Fortrea Holdings Reports Q4 2025 Earnings Misses Estimates; Full‑Year Guidance Holds

FTRE
February 26, 2026

Fortrea Holdings Inc. reported fourth‑quarter 2025 revenue of $660.5 million, down 5.2% year‑over‑year and 5.5% quarter‑over‑quarter, and a full‑year revenue of $2.723 billion, a modest 1% increase from $2.696 billion in 2024. Adjusted EBITDA for the quarter was $54.0 million, slightly lower than the $56.0 million reported in Q4 2024, while full‑year adjusted EBITDA reached $189.9 million, matching the guidance range of $190 million to $220 million. The company’s book‑to‑bill ratio was 1.14× in the quarter and 1.02× year‑to‑date, supporting a backlog of $7.728 billion as of December 31, 2025.

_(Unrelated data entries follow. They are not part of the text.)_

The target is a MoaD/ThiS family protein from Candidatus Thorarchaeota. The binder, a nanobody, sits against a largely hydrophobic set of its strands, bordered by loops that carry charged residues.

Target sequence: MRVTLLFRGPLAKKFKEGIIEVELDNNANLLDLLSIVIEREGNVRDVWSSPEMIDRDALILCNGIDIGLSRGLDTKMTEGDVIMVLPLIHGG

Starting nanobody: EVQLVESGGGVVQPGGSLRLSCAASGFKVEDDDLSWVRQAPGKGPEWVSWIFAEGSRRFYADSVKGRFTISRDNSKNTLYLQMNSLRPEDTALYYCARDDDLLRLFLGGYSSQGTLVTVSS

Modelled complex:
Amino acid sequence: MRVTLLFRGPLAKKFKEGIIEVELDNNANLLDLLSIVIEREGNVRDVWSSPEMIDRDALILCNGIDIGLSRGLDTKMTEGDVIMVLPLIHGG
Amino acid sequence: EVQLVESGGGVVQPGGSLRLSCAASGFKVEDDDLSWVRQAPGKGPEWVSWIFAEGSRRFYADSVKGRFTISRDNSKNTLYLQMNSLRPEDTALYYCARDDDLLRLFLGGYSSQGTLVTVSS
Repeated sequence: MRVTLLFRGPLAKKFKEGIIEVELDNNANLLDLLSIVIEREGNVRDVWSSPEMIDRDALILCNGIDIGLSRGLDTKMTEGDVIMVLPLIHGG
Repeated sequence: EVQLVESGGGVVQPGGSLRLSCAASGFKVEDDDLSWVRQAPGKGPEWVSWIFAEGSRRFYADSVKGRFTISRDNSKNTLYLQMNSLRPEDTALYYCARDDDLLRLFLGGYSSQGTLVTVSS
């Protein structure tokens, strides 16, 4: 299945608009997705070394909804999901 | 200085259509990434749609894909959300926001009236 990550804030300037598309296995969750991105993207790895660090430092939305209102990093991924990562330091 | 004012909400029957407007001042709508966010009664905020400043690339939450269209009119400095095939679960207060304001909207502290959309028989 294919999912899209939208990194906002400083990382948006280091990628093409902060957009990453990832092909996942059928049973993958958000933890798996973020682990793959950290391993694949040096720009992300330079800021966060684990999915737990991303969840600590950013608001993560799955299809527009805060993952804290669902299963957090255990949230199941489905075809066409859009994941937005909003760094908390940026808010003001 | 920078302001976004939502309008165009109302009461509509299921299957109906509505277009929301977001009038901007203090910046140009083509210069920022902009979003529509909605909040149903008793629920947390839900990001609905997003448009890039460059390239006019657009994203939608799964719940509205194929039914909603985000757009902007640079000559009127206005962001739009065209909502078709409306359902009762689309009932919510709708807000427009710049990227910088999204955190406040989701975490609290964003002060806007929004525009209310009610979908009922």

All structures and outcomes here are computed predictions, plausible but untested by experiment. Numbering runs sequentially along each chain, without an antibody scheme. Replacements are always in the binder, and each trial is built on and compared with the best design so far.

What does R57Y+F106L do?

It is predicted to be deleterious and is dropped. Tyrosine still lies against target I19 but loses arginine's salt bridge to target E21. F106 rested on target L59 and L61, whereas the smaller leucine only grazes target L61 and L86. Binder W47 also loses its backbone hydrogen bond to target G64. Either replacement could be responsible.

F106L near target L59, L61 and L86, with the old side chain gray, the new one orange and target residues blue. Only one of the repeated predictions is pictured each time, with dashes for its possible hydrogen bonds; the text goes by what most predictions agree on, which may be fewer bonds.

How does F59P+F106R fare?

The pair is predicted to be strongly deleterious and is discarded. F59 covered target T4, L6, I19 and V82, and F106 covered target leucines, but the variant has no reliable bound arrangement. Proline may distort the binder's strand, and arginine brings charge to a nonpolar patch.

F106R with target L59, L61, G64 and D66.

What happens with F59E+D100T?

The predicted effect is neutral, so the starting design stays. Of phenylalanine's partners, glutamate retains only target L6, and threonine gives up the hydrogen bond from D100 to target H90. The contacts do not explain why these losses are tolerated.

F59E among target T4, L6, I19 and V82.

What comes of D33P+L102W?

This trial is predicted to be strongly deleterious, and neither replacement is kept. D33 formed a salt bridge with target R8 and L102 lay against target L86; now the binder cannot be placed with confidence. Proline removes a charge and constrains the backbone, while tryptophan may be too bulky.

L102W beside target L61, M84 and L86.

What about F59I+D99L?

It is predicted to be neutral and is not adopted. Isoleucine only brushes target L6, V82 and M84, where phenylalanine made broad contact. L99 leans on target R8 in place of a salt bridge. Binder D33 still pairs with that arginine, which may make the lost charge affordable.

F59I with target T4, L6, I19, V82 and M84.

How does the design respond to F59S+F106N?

The earnings miss was driven by a $0.09 adjusted diluted EPS, falling short of the consensus estimate of $0.16 by 83%. Revenue also missed the consensus estimate of $855 million by 22.75%. Management attributed the shortfall to lower pass‑through costs in its clinical pharmacology and development businesses and to headwinds in the FSP segment. The reintroduction of variable compensation contributed to a decline in adjusted EBITDA versus the prior year quarter, although cost‑saving initiatives partially offset this impact.

Fortrea’s full‑year GAAP net loss was heavily impacted by a $797.9 million goodwill impairment recognized in the first half of 2025. Despite the loss, the company delivered $153 million in gross cost savings and $93 million in net savings for the year, exceeding the $150 million gross and $90 million net targets set by management. These savings have helped to stabilize margins and support the company’s balance‑sheet strengthening strategy, which includes disciplined capital allocation and debt paydown.

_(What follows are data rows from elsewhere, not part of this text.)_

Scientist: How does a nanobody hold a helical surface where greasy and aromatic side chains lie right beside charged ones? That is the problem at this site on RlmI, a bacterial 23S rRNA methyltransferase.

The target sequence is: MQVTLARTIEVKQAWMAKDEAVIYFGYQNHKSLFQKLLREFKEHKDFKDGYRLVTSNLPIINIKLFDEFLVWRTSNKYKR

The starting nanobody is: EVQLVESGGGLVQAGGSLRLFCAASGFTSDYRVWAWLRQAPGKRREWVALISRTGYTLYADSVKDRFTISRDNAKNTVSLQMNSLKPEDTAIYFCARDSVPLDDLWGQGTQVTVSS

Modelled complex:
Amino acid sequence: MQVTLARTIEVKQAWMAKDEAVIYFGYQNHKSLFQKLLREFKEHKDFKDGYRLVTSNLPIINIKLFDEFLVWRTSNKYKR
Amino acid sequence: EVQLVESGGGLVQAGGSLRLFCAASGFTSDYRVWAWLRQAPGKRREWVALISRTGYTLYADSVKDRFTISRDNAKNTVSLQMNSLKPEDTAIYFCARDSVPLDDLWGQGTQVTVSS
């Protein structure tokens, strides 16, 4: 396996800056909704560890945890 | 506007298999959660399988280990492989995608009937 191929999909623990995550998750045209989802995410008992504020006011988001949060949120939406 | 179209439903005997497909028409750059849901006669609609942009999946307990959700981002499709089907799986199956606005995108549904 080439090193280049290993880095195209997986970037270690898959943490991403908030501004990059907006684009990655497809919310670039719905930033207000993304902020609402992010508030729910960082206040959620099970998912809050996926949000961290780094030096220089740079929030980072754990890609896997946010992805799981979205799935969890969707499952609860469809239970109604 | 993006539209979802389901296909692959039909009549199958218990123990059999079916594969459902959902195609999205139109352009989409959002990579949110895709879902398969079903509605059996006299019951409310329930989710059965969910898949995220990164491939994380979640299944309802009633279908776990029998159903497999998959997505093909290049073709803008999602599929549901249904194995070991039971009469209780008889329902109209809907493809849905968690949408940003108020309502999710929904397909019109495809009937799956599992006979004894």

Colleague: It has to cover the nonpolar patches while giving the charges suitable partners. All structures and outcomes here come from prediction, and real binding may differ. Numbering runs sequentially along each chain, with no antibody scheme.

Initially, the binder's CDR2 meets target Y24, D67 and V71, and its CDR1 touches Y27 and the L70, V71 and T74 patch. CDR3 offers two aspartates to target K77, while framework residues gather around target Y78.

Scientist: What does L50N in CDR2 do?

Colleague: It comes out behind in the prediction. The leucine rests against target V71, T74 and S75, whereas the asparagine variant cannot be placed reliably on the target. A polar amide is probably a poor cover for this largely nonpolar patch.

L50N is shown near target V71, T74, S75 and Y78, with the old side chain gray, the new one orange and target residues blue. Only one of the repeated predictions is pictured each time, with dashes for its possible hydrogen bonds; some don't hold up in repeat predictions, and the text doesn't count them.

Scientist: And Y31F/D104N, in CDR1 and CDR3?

Management guided for full‑year 2026 revenue of $2.550 billion to $2.650 billion and adjusted EBITDA of $190 million to $220 million, a range that aligns with the 2025 guidance. “Adjusted EBITDA of $189.9 million, in line with FY guidance,” said a company spokesperson. “Delivered >$150 million gross C >$90 million net FY savings, exceeding targets provided.” The guidance reflects confidence in continued operational improvement and margin expansion, even as the company navigates short‑term revenue headwinds.

Fortrea’s backlog remains robust, with the top ten customers accounting for 56.8% of revenue. The company’s focus on strengthening its balance sheet, coupled with a healthy backlog and ongoing cost‑saving initiatives, positions it to capitalize on early signs of market improvement. However, the revenue decline and EPS miss underscore the need for continued execution on its transformation strategy and careful management of variable compensation costs.

The quarter’s performance also highlights a 5.5% decline in revenue compared to Q4 2024’s $697.0 million, and a 3.7% drop in adjusted EBITDA from $56.0 million to $54.0 million. These figures illustrate the company’s current challenges in converting backlog into profitable growth, while the guidance signals management’s belief that the company can rebound as market conditions improve.